## Your instructions
Where a line of the material includes the string "onto", copy that line.

## Material for the task

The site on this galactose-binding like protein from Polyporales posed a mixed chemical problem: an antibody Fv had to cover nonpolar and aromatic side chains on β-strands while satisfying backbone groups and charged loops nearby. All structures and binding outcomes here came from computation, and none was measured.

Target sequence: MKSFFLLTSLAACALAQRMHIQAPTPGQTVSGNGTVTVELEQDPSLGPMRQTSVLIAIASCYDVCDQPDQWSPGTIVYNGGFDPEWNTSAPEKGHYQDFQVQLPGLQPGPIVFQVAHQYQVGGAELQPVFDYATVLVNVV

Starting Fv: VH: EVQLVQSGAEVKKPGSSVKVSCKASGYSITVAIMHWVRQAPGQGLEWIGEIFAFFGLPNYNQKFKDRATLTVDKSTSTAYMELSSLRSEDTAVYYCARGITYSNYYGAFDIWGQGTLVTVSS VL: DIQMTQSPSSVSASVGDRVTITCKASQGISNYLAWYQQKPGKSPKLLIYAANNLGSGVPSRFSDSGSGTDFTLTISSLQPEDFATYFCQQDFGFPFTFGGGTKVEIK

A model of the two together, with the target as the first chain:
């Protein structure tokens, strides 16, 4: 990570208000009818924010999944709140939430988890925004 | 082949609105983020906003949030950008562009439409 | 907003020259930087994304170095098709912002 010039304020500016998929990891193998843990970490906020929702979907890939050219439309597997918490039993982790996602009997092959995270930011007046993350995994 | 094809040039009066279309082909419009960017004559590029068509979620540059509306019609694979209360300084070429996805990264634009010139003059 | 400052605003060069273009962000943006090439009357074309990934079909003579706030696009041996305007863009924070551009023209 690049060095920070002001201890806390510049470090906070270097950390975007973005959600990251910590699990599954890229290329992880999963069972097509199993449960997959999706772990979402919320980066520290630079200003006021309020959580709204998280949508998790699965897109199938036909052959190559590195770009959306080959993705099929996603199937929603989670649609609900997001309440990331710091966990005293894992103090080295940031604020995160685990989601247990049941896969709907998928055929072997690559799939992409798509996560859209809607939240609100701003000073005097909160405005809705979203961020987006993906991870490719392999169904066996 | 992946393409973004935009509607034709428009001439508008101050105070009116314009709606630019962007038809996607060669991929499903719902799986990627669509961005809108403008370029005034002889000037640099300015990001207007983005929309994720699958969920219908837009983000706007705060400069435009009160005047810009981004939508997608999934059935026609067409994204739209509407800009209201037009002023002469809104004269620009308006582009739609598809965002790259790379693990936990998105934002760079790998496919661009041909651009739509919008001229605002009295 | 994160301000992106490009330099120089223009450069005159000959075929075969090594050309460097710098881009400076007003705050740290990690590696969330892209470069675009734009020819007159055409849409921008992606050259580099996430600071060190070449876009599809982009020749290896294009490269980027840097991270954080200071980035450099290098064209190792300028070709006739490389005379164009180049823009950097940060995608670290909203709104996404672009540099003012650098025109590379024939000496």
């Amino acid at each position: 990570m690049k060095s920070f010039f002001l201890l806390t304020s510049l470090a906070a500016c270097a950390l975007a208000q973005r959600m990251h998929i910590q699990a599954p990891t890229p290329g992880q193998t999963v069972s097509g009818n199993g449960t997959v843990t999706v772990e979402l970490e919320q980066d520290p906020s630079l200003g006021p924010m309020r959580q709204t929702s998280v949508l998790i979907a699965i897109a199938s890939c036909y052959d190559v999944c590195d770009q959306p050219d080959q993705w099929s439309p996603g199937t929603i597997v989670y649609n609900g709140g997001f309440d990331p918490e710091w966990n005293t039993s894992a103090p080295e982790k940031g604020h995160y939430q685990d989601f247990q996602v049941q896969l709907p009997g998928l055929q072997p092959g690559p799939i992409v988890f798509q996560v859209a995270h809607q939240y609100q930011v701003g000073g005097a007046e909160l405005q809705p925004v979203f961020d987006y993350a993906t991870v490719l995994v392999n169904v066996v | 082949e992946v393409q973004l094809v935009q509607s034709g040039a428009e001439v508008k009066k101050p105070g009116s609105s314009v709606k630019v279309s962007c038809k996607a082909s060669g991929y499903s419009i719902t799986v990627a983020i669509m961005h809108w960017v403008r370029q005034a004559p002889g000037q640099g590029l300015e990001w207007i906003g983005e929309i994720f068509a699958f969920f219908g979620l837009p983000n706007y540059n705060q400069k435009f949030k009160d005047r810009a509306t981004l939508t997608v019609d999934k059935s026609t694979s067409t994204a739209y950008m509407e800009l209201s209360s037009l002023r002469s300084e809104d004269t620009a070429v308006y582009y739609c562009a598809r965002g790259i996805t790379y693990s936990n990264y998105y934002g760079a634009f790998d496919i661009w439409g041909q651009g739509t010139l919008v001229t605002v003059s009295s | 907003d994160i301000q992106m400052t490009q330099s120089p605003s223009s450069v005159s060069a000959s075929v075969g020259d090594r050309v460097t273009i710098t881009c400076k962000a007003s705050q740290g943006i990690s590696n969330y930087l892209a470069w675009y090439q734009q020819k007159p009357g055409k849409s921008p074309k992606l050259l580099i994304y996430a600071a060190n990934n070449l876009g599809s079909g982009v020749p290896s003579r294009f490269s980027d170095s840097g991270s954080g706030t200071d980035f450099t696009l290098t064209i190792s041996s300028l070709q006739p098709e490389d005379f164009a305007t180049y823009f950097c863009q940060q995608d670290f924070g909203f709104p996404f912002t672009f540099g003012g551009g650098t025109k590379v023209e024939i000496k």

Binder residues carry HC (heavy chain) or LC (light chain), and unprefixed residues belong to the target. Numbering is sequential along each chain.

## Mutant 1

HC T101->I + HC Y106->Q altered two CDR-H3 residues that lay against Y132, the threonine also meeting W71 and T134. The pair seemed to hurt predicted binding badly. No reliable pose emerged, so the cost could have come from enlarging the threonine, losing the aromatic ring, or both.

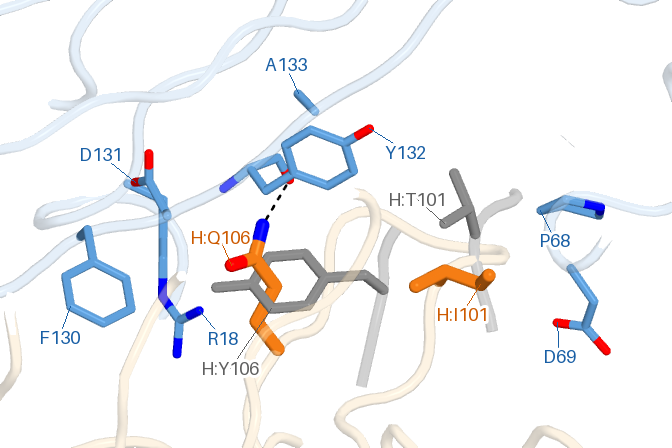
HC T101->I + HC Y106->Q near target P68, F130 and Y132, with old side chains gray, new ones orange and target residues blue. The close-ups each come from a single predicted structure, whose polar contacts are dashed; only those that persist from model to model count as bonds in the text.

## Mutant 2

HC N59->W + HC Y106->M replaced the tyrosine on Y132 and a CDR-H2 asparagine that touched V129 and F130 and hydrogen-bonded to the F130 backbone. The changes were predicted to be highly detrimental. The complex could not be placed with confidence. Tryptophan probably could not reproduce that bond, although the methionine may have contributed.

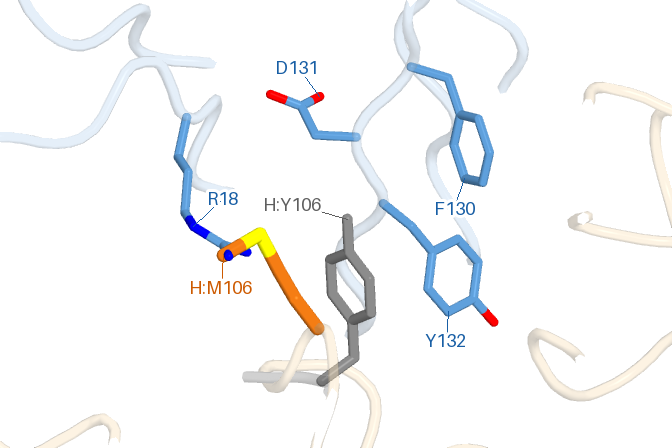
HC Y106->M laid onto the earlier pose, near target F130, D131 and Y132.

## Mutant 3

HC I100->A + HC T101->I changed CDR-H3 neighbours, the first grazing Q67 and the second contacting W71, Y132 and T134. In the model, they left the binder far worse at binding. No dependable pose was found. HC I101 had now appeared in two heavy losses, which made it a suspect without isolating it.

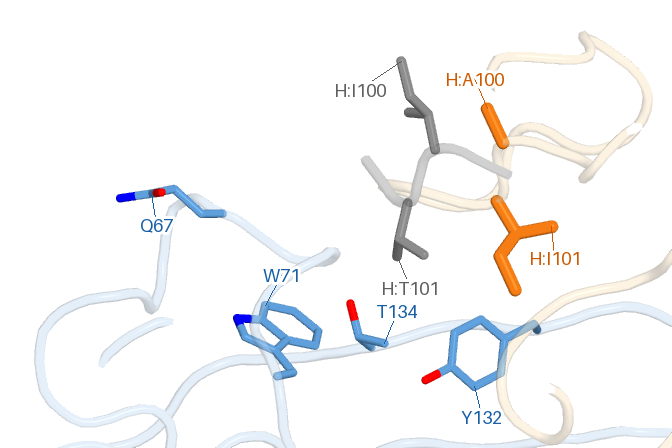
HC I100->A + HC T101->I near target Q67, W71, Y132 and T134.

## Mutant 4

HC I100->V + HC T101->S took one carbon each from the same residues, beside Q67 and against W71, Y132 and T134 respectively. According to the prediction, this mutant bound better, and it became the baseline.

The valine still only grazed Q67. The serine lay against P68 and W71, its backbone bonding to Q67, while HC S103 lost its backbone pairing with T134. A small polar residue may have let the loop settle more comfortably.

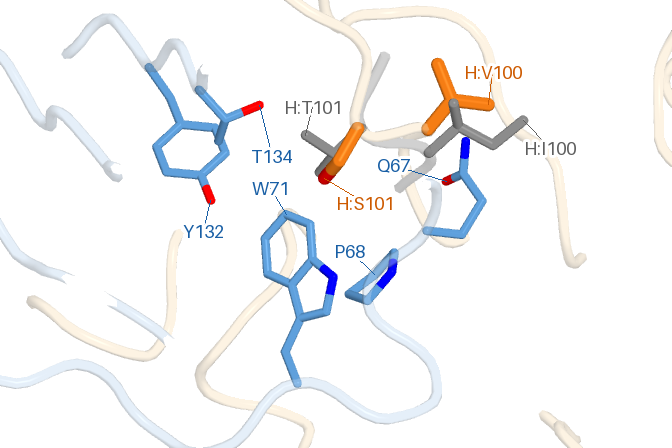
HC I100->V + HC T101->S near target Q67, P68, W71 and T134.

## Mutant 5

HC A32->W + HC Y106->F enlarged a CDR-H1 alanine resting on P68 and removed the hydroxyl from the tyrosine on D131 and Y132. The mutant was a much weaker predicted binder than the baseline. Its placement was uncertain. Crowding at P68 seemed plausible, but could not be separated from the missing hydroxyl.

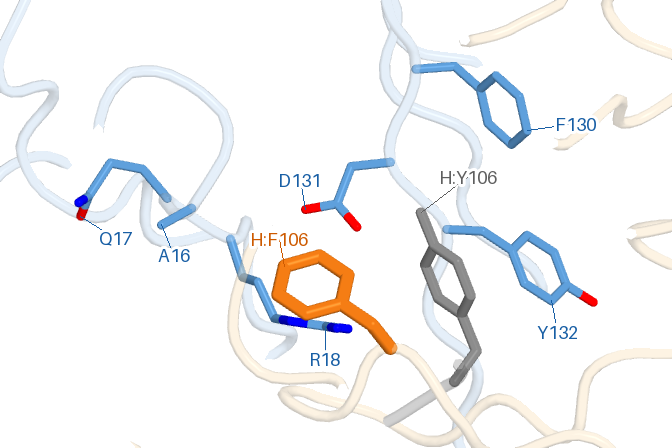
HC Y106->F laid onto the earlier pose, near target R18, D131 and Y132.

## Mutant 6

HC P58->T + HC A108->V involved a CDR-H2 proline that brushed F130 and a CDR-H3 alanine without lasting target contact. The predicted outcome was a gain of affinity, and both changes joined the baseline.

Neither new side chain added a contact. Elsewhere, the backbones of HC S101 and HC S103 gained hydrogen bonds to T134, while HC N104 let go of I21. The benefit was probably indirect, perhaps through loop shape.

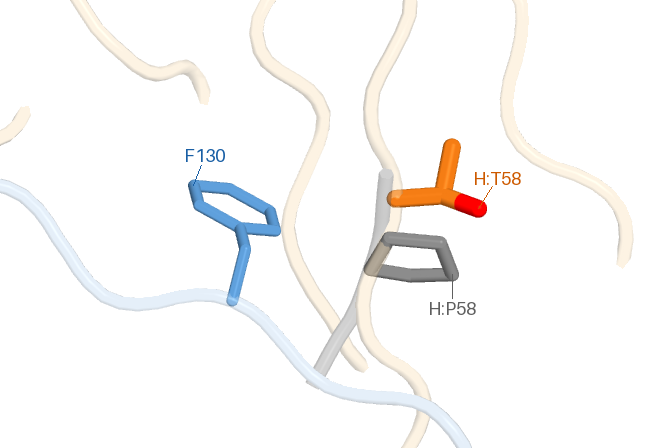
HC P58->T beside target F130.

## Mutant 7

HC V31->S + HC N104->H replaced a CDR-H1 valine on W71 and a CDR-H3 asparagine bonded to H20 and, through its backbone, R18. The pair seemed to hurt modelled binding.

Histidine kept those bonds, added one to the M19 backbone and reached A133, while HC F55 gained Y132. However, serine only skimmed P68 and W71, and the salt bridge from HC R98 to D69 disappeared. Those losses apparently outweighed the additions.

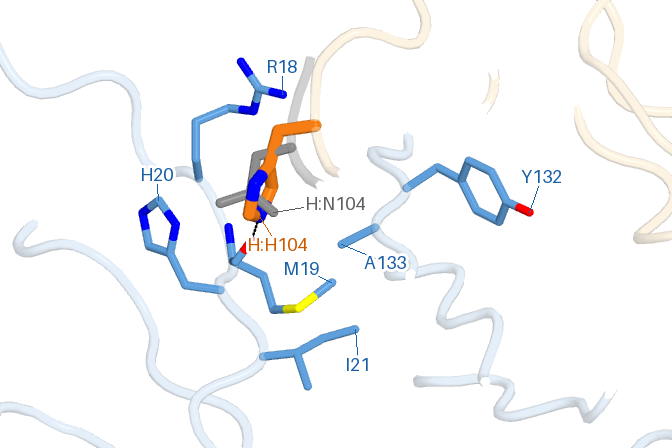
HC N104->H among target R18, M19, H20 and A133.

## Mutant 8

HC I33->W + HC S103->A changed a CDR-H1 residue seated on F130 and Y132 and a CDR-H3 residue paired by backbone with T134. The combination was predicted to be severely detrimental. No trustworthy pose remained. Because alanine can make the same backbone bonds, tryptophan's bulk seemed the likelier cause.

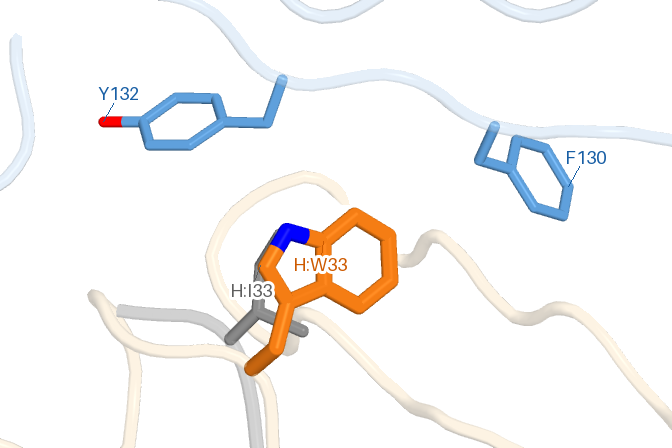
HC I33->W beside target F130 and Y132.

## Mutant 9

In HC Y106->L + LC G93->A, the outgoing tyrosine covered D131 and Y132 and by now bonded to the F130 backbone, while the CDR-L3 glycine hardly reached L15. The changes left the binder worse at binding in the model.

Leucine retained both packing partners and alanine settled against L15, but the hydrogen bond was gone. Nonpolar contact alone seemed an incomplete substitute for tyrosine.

## Result of this task
HC Y106->M laid onto the earlier pose, near target F130, D131 and Y132.
HC Y106->F laid onto the earlier pose, near target R18, D131 and Y132.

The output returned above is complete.